ATLANTA, Ga. – Cummins is uniquely positioned to offer customers their “power of choice” well into the future, according to president of the engine business, Srikanth Padmanabhan.
Padmanabhan was speaking to truck press today at the inaugural North American Commercial Vehicle Show, where he said Cummins will be able to provide internal combustion engines, as well as full-electric and hybrid powertrains, and eventually even fuel cell electric powertrains.
“We have shown time and again, when the industry changes, or when technology changes, that is when we deliver and when we deliver for our customers in a big way,” Padmanabhan said. “We will be there to provide that power of choice for our customers, regardless of what the powertrain is going to be.”

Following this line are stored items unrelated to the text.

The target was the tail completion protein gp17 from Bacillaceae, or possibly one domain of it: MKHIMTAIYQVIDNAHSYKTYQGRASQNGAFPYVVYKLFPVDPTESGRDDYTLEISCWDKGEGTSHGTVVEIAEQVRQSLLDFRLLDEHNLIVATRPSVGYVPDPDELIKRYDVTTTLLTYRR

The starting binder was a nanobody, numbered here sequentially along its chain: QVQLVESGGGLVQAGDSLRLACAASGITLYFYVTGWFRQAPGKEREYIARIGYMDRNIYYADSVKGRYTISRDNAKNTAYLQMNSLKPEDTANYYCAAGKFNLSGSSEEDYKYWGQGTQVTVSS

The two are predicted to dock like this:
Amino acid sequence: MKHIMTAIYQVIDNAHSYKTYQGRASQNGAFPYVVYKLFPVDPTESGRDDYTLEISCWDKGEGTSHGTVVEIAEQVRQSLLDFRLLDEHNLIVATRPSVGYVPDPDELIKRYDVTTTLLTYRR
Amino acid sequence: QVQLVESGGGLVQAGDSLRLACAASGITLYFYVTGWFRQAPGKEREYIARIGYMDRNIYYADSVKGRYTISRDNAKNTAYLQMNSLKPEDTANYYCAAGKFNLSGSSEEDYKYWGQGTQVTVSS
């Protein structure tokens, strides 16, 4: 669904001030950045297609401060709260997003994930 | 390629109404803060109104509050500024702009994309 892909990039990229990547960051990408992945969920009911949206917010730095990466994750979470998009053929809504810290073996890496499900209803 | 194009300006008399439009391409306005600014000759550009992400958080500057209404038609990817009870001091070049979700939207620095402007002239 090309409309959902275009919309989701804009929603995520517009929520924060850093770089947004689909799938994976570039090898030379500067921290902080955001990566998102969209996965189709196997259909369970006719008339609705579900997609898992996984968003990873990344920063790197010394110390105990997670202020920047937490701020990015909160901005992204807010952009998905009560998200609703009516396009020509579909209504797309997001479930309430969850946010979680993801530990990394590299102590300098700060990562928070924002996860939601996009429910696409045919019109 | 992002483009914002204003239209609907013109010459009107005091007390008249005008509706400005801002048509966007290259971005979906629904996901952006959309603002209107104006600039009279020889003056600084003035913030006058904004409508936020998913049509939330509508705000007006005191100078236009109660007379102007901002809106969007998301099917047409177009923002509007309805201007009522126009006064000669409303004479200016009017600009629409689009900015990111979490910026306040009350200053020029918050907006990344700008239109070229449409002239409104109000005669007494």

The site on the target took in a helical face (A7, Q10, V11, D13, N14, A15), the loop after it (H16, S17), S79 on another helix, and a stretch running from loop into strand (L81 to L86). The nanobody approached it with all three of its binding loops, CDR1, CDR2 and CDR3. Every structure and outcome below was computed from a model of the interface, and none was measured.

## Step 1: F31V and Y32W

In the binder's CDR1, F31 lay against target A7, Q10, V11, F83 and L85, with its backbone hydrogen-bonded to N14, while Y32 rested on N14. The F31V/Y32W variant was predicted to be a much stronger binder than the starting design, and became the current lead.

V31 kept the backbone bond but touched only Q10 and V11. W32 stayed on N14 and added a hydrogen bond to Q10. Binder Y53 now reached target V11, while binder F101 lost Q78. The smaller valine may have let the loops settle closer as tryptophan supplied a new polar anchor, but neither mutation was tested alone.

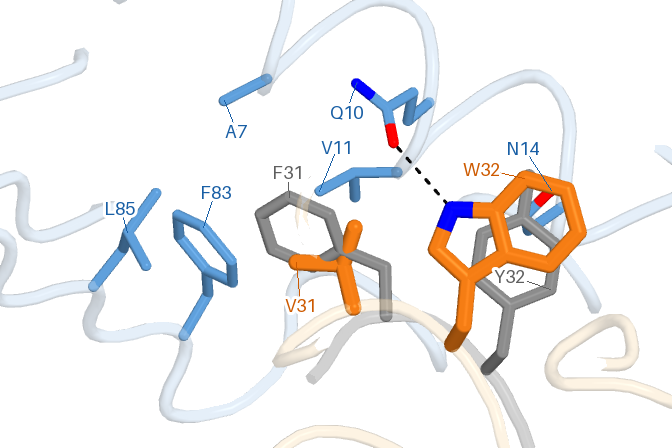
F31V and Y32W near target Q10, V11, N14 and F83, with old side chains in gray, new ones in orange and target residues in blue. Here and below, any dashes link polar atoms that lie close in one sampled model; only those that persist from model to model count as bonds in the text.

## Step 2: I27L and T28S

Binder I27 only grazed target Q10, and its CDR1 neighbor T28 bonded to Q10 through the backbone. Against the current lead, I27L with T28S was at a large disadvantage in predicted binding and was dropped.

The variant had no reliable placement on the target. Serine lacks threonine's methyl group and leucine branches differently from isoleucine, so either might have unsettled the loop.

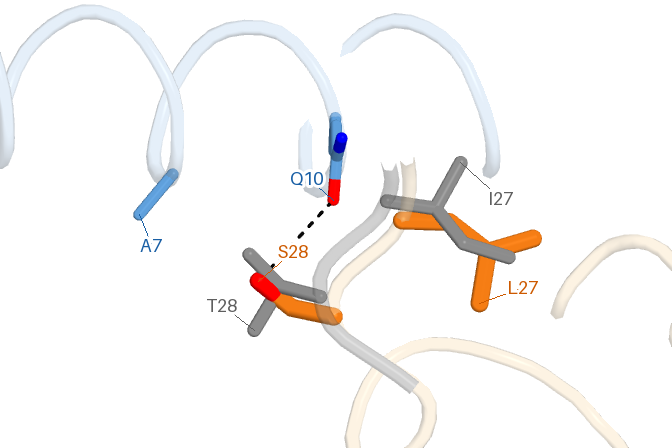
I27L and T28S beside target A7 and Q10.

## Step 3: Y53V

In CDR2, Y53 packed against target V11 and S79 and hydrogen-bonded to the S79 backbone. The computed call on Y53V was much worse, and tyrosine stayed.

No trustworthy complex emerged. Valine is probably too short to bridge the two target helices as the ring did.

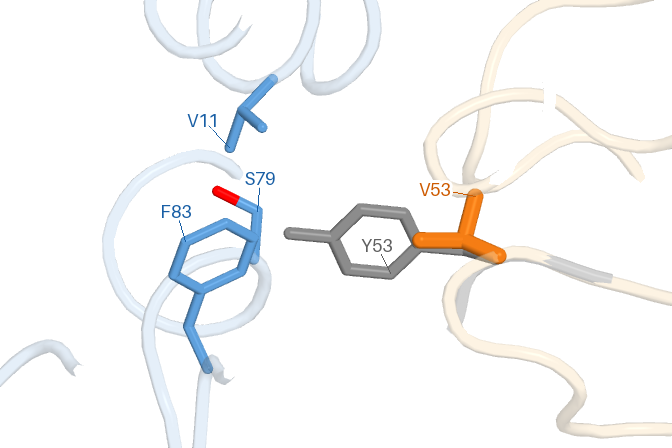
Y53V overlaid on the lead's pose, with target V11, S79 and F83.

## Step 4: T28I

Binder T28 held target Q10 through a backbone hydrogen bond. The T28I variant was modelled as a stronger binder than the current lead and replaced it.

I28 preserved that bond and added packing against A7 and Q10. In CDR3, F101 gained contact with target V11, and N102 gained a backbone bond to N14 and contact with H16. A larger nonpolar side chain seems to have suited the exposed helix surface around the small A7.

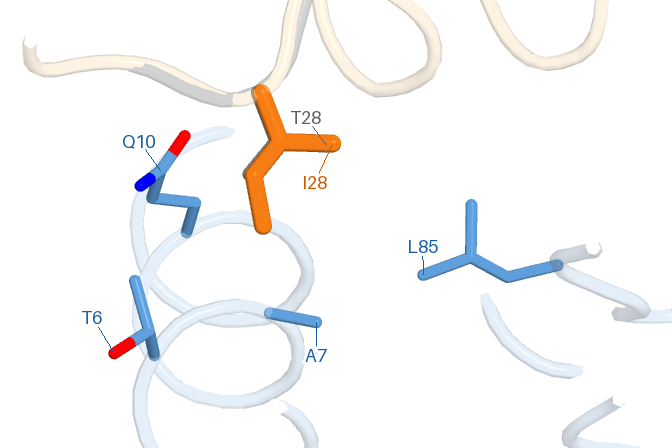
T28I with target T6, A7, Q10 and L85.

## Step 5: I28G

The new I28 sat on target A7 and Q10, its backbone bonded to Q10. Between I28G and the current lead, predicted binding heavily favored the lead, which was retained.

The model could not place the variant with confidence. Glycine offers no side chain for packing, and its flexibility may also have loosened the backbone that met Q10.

He cited Cummins’ history of “technological leadership,” including its introduction of the diesel engine when trucks were predominantly powered by big gasoline engines. Cummins has been in the engine business for 100 years and will this year produce 1.3 million engines. It has a running population of 15 million engines.
The next 15 years, said Padmanabhan, will see further disruption, in the form of connectivity, automation, and energy diversity. He said Cummins will play a role in these areas. In terms of connectivity, Padmanabhan said Cummins is finally putting the data collected by its electronic control modules to use, and providing meaningful data to fleets.
“We have the ability to collect massive data and the ability to make better decisions because of analytics behind it. I think it’s going to revolutionize the industry,” Padmanabhan said of connectivity.
When it comes to automation, Padmanabhan said Cummins has a role to play by developing a compatible powertrain and enabling automation through its ADEPT software. And as for energy diversity, Padmanabhan vowed Cummins will be ready to meet customer needs with whatever technology is the most viable for them.
Padmanabhan also noted Cummins is working on a new heavy-duty engine platform, which will be rolled out in 2022.
“They’ll be lighter, and the performance will be better,” he said. He also predicted more components will be electrically powered in the future. And there may even be hybrid trucks that can operate electrically in areas with bad air pollution, and by traditional fossil fuels some of the time.